All course readings are available on Canvas in PDF form.

In addition, you will be required to access and watch the following film in order to complete the course:

  1. They Live (dir. John Carpenter, 1988).

*It can be rented for $4.99 on Google Play or YouTube. 


Your personalized Course Material list, including digital and physical textbooks, are available through the SFU Bookstore website by simply entering your Computing ID at: shop.sfu.ca/course-materials/my-personalized-course-materials.

Department Undergraduate Notes:

The Department of Political Science strictly enforces a policy on plagiarism.

Registrar Notes:


SFU’s Academic Integrity website http://www.sfu.ca/students/academicintegrity.html is filled with information on what is meant by academic dishonesty, where you can find resources to help with your studies and the consequences of cheating. Check out the site for more information and videos that help explain the issues in plain English.
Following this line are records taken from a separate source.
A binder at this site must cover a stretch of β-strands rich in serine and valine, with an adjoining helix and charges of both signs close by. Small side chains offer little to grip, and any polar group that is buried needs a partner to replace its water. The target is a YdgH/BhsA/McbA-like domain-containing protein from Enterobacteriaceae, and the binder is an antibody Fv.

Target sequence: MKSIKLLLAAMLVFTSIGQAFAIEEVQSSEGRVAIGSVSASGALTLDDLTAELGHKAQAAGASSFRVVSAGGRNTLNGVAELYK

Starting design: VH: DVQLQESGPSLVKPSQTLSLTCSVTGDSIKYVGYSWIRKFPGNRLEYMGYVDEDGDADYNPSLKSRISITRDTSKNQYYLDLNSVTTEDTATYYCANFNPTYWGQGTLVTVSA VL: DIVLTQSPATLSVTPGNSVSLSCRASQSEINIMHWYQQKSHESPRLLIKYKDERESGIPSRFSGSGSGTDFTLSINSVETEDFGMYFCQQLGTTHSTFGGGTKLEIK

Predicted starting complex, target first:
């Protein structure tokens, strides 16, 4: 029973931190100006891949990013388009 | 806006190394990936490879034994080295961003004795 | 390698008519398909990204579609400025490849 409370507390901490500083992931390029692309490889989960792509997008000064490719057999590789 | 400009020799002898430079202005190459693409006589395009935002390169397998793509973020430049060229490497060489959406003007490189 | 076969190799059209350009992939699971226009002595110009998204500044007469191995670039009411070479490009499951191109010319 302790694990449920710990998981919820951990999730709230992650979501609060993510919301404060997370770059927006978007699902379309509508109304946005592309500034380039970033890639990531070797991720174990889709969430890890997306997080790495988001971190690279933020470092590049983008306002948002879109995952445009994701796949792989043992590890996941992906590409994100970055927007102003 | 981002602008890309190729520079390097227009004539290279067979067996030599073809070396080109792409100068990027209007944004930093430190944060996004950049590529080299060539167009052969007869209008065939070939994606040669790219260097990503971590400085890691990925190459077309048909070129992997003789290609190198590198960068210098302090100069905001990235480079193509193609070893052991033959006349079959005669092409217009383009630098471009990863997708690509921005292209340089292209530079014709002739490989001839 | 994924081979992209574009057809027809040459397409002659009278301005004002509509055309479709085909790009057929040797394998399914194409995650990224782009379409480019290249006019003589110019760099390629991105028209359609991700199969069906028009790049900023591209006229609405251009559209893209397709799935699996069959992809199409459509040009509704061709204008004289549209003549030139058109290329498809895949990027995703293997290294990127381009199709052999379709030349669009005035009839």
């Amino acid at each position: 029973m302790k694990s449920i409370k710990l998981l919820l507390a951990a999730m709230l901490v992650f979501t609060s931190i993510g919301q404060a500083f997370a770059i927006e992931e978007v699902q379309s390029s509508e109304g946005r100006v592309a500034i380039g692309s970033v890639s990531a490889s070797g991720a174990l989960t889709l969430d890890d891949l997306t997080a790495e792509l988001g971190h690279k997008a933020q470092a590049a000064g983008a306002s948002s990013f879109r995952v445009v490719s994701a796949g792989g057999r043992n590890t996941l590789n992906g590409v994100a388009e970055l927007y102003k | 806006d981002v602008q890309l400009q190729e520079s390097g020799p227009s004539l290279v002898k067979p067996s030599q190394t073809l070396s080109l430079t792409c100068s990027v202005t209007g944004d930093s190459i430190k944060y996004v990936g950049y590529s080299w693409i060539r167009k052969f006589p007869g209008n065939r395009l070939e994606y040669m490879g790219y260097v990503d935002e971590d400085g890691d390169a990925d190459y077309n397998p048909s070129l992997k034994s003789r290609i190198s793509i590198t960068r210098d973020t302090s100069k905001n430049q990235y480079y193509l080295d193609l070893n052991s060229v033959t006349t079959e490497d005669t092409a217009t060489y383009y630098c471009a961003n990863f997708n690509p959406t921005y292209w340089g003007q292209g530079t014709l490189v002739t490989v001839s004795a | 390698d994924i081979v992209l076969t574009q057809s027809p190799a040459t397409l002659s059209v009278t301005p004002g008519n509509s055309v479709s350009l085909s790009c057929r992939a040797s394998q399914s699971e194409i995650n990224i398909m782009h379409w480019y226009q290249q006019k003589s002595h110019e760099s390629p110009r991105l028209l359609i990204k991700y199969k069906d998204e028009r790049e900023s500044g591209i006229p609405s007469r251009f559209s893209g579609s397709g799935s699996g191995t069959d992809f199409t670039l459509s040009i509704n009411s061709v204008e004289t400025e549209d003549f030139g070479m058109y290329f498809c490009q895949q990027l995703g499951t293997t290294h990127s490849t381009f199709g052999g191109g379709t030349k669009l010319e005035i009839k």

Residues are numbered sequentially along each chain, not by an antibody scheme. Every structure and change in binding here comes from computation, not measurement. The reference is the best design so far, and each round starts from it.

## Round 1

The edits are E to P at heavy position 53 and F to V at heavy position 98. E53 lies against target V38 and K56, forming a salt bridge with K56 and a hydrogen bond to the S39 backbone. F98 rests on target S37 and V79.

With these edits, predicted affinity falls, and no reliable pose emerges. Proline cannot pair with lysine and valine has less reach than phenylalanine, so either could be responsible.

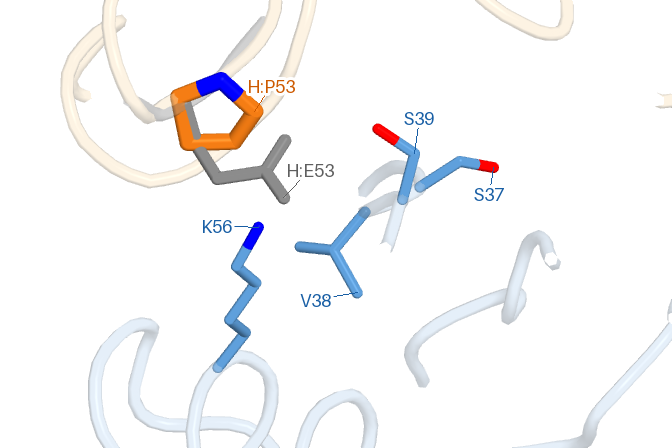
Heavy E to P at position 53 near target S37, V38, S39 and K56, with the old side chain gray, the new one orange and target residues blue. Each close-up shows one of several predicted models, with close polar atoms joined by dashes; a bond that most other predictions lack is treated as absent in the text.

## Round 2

Each student is responsible for his or her conduct as it affects the university community. Academic dishonesty, in whatever form, is ultimately destructive of the values of the university. Furthermore, it is unfair and discouraging to the majority of students who pursue their studies honestly. Scholarly integrity is required of all members of the university. http://www.sfu.ca/policies/gazette/student/s10-01.html


Students with a faith background who may need accommodations during the semester are encouraged to assess their needs as soon as possible and review the Multifaith religious accommodations website. The page outlines ways they begin working toward an accommodation and ensure solutions can be reached in a timely fashion.